- _Provided material_:

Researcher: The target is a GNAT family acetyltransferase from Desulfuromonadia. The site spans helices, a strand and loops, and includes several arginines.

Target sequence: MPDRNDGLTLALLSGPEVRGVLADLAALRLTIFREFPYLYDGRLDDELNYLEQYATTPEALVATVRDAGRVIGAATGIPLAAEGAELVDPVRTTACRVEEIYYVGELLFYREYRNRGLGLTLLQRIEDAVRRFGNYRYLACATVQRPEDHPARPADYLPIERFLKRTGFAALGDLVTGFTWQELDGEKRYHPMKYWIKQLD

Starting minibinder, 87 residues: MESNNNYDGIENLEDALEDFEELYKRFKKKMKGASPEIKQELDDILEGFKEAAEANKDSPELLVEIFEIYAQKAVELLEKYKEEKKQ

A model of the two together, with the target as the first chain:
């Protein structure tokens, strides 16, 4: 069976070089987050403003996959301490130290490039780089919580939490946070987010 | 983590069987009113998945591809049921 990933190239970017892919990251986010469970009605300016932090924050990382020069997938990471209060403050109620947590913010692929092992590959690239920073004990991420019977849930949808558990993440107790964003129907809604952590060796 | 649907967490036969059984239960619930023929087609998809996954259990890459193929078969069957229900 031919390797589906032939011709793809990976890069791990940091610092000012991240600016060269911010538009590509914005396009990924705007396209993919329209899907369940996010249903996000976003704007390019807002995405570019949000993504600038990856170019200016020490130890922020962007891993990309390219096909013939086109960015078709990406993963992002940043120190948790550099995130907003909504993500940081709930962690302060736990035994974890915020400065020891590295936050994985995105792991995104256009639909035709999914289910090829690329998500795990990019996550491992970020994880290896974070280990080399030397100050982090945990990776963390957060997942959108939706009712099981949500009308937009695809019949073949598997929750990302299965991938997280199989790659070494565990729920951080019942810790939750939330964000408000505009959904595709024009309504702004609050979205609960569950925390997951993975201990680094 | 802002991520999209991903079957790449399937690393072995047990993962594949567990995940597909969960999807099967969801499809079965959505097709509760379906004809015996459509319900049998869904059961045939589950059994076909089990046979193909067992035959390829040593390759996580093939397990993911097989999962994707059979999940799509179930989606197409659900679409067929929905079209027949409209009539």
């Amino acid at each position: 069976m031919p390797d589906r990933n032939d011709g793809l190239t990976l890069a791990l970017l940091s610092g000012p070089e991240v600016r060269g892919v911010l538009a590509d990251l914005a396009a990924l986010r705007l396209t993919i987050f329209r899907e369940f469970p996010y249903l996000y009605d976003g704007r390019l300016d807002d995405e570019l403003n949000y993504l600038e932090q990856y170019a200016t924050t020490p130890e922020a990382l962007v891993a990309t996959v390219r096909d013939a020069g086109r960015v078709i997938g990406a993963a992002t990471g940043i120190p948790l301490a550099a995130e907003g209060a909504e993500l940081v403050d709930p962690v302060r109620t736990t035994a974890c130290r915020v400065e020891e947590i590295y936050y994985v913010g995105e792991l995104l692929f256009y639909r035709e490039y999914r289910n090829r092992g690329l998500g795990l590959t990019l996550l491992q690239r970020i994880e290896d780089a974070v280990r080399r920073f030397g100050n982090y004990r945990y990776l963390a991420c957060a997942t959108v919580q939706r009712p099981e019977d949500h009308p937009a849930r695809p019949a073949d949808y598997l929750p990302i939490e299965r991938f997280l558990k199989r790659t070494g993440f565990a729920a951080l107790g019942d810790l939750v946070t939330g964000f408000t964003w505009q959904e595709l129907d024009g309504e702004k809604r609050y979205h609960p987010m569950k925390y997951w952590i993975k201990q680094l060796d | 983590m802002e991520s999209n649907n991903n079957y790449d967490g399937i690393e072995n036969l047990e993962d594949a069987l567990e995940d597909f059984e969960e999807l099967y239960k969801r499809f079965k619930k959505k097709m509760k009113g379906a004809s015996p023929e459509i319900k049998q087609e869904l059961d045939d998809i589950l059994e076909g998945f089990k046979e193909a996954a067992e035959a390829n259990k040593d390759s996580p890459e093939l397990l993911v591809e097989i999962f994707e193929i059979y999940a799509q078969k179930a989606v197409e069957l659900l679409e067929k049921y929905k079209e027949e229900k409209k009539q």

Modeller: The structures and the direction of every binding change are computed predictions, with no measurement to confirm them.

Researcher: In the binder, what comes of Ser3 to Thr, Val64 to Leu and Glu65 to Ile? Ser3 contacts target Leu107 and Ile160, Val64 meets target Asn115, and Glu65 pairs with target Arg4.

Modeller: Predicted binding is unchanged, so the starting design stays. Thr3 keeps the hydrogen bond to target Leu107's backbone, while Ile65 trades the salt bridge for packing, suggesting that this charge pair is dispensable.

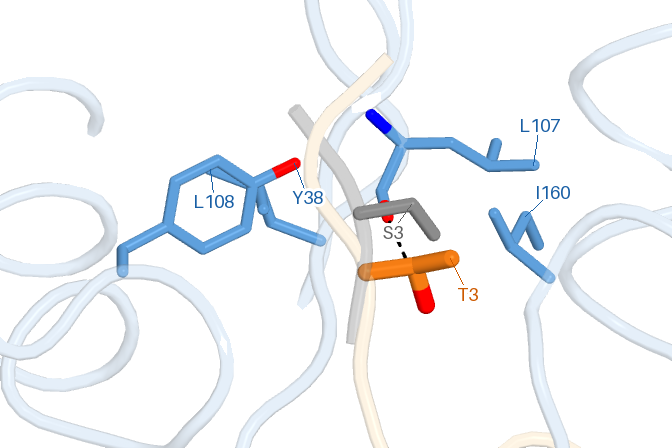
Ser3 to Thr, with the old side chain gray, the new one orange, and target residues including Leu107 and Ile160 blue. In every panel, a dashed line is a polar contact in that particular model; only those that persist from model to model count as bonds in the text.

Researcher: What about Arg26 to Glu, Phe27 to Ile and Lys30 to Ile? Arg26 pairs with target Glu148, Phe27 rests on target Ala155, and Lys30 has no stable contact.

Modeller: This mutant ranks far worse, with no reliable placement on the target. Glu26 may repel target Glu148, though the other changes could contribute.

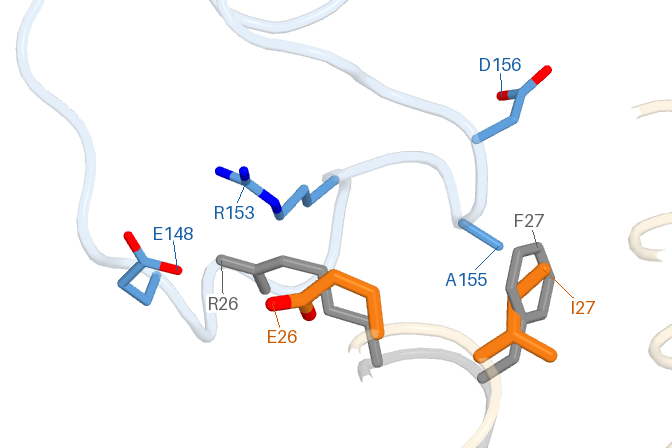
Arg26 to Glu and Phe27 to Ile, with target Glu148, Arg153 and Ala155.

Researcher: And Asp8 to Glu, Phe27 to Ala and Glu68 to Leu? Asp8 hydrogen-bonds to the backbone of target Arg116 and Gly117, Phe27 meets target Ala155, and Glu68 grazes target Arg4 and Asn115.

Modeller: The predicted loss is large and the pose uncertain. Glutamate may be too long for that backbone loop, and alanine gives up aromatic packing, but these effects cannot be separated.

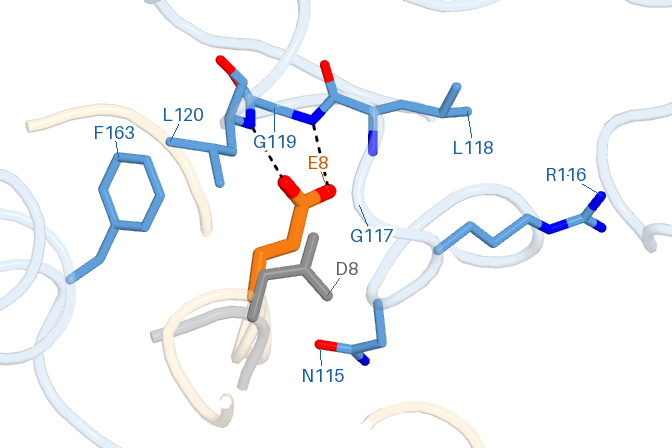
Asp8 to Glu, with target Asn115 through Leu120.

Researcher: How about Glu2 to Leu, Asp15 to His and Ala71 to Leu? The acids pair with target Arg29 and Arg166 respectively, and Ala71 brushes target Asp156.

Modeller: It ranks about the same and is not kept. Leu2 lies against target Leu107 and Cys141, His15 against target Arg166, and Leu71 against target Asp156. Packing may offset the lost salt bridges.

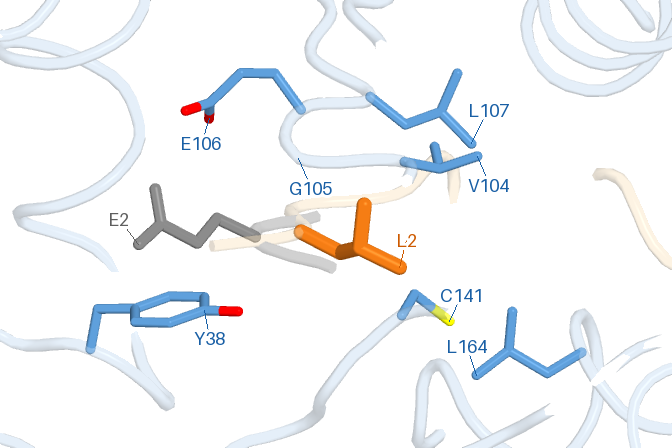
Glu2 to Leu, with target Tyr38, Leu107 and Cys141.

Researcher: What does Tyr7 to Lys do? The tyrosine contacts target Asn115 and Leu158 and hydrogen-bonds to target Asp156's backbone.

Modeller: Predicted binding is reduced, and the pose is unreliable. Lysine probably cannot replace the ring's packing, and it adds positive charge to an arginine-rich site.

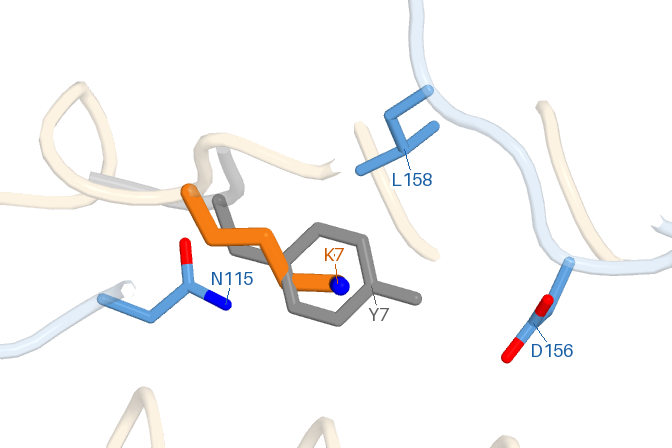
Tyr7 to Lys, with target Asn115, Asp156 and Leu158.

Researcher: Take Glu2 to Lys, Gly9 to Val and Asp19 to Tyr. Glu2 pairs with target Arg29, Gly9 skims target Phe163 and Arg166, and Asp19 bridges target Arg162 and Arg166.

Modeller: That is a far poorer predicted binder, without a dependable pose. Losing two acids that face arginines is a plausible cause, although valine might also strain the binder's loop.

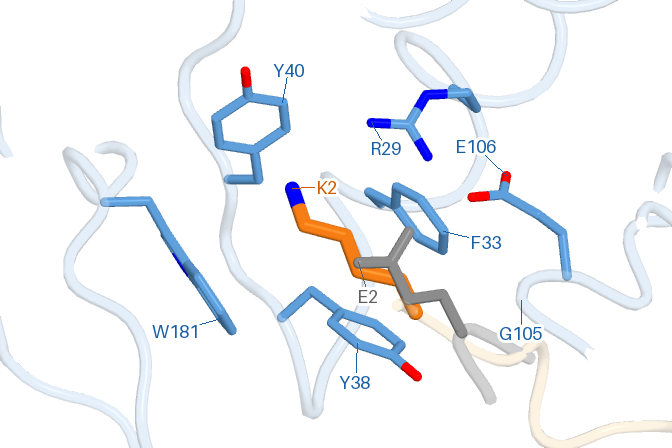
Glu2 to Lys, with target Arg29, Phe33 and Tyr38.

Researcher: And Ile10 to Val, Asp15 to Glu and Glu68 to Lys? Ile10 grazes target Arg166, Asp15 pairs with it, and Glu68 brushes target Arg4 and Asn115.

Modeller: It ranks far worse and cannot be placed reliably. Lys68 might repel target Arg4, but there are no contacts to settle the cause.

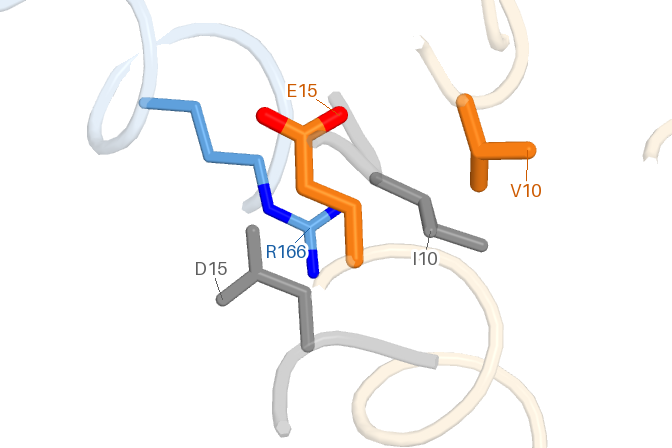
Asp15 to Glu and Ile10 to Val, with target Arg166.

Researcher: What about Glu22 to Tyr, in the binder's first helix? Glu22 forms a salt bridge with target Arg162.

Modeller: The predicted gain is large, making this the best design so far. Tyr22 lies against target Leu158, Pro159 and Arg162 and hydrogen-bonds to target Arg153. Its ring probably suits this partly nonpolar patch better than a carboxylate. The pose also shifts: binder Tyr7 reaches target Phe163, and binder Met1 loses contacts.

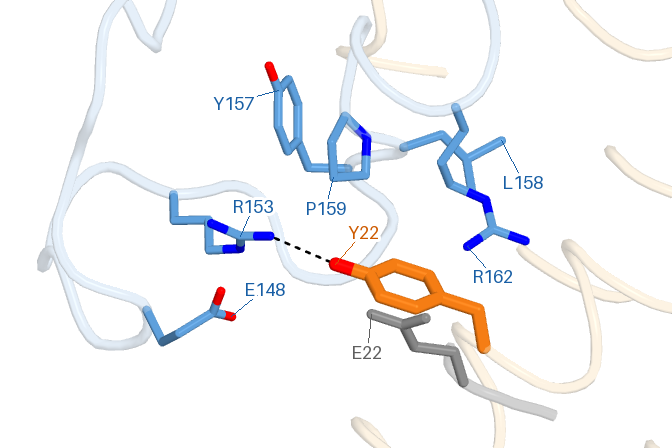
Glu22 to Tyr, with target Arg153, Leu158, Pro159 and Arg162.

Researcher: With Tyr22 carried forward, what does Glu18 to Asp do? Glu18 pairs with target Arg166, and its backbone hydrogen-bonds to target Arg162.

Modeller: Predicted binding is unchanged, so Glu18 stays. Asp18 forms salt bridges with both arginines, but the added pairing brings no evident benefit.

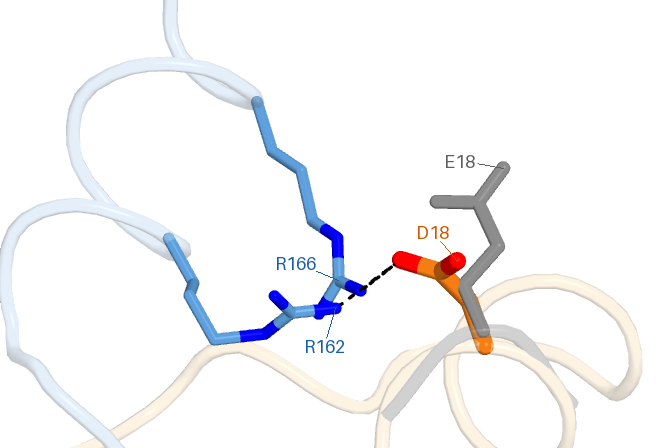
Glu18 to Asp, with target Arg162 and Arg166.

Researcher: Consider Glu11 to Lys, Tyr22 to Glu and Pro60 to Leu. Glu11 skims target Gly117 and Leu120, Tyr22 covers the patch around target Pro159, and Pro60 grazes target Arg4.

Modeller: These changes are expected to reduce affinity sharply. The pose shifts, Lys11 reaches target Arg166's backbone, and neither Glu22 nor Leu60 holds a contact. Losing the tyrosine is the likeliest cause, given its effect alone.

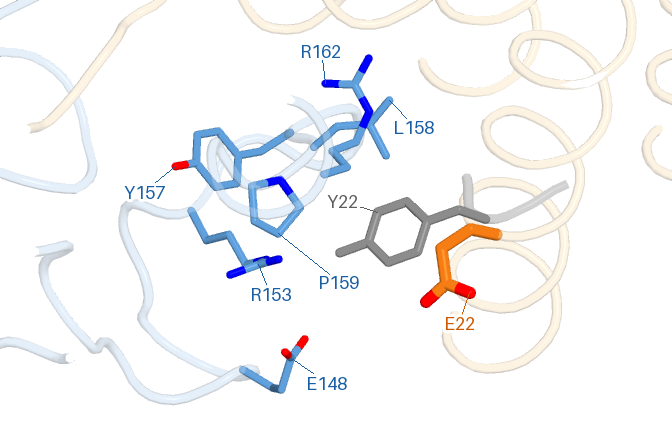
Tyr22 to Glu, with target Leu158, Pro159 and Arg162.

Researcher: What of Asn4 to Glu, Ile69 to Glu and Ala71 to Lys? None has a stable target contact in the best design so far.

- _Work request_: Starting with the line that contains "Researcher: Consider Glu11", print every remaining line of the records above, exactly as it stands. Do not print the pictures.

- _Solution for this exercise_:
Researcher: Consider Glu11 to Lys, Tyr22 to Glu and Pro60 to Leu. Glu11 skims target Gly117 and Leu120, Tyr22 covers the patch around target Pro159, and Pro60 grazes target Arg4.

Modeller: These changes are expected to reduce affinity sharply. The pose shifts, Lys11 reaches target Arg166's backbone, and neither Glu22 nor Leu60 holds a contact. Losing the tyrosine is the likeliest cause, given its effect alone.

Tyr22 to Glu, with target Leu158, Pro159 and Arg162.

Researcher: What of Asn4 to Glu, Ile69 to Glu and Ala71 to Lys? None has a stable target contact in the best design so far.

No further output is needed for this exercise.